For brokers, this is a promising development. Their expertise with group schemes is likely to be in demand, as Marsh's Mr Makhoul points out: “We believe that there is growth potential in the insured benefits sector, medical expenses and group benefits, both in Saudi Arabia and the lower Gulf.”
Although much smaller in terms of population than Egypt, the Gulf States are wealthier on a per capita basis. Figures are hard to come by, but the total Saudi market for insurance, for example, is estimated at between $500 million and $1.6 billion.
Reinsurers, though, are more cautious. Previous medical expenses initiatives have run up huge losses for local companies and international reinsurers alike. Sceptics fear the same may happen again. Mr Kaeser points out that governments are likely to try to keep the lid on costs, thus limiting the scope for charging realistic premiums. In addition, he is concerned that local companies have little experience of claims handling.

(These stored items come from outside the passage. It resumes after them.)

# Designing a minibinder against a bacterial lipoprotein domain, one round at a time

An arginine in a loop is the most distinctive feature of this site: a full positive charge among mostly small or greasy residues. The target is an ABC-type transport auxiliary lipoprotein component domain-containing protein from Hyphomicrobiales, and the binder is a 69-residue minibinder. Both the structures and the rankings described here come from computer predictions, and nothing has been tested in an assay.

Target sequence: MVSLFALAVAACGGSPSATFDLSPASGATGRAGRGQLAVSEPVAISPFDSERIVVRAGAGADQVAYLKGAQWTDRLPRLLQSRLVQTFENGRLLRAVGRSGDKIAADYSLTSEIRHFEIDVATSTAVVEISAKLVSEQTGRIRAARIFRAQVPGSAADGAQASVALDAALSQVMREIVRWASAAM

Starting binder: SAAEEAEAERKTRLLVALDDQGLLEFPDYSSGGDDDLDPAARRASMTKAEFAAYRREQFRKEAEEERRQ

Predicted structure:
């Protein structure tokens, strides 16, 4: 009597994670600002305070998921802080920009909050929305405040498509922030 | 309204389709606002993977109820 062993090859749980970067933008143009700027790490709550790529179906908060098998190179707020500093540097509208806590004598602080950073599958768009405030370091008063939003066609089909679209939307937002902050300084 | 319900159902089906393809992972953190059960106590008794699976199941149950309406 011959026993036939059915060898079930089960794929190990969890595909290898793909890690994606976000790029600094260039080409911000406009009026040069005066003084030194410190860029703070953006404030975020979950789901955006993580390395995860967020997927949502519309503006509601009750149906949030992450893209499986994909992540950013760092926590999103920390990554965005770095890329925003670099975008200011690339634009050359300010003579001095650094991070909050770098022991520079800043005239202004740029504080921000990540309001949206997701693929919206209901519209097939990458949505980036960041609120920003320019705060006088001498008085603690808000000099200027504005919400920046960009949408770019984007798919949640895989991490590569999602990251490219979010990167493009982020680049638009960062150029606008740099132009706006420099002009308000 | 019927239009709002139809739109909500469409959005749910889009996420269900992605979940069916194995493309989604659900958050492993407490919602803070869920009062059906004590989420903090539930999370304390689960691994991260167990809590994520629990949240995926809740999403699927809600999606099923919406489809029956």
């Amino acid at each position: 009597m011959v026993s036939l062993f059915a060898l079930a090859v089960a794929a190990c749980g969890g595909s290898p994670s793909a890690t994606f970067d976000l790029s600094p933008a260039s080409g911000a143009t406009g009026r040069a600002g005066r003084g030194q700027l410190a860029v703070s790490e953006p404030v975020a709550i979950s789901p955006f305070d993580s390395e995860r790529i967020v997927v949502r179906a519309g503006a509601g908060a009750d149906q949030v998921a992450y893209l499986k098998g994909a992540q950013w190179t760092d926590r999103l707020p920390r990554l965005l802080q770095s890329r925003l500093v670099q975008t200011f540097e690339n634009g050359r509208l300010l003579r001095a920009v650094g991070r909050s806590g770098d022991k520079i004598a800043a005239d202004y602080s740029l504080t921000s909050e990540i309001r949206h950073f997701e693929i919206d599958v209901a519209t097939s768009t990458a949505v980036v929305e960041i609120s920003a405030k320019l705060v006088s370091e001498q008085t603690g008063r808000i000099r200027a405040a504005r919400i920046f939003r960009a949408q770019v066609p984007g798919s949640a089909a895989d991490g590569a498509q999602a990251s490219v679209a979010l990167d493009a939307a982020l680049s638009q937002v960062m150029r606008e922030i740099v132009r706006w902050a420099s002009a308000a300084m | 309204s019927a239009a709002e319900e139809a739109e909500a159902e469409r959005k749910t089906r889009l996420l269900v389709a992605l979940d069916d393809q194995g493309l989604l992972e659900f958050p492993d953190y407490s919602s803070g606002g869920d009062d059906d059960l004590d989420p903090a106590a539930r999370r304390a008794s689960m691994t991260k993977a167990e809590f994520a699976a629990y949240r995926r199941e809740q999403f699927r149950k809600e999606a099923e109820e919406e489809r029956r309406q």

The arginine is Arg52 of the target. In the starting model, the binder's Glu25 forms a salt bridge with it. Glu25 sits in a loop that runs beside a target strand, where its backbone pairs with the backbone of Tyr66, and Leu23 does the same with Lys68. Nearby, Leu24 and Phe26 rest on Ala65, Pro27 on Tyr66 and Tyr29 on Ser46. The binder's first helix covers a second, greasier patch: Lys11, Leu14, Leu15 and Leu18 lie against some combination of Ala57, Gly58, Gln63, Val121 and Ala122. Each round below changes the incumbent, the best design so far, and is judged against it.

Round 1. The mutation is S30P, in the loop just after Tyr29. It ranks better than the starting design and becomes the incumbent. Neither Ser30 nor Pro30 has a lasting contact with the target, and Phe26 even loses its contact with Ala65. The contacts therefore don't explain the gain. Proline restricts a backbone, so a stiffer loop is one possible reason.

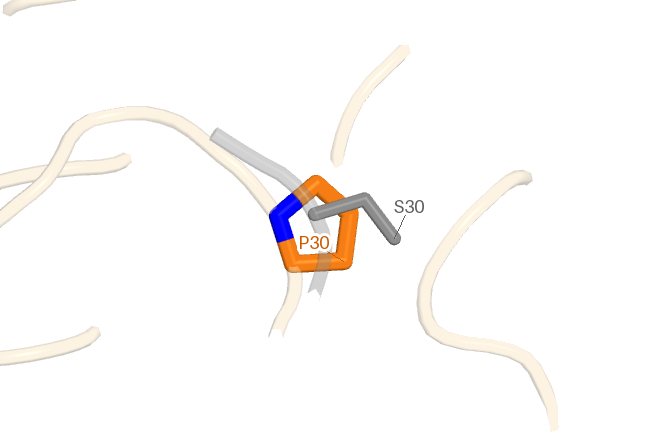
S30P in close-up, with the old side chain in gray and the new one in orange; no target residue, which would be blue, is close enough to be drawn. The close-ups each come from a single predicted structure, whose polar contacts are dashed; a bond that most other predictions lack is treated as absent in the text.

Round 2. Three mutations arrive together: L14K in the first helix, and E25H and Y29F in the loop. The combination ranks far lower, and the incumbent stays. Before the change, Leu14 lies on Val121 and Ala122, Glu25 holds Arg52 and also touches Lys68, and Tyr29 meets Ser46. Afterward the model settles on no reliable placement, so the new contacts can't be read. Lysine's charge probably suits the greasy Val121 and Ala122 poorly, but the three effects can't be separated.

Nonetheless, the Gulf States are seen as a regional financial services powerhouse, largely taking over the role once held by Lebanon. The likelihood that motor insurance will be made compulsory in the region is growing. Domestic and small business property insurance is almost non-existent, so any pick-up in the region's economies could lead to growth in demand here.
In addition, some observers suggest that insurers themselves could do more to encourage demand. Mr Waterman believes that more competition, better products and marketing could generate bigger sales in Egypt, for example. “It is difficult to say why penetration is so low. Obviously the economic climate has something to do with it. Marketing of current and new products would need to be enhanced if the market was completely liberalised with the arrival of new competition. There is competition, but it is not particularly dynamic.”
This view is echoed by Mr Aktas at Willis. He points to the growing population in Egypt and urges insurers to play their part in educating people about insurance and in bringing new products to the markets of the Middle East as a whole. “It is an attitude problem. In this region insurance is something to be sold not bought. Awareness has to be created by the insurers.”
John Sanders is a freelance journalist.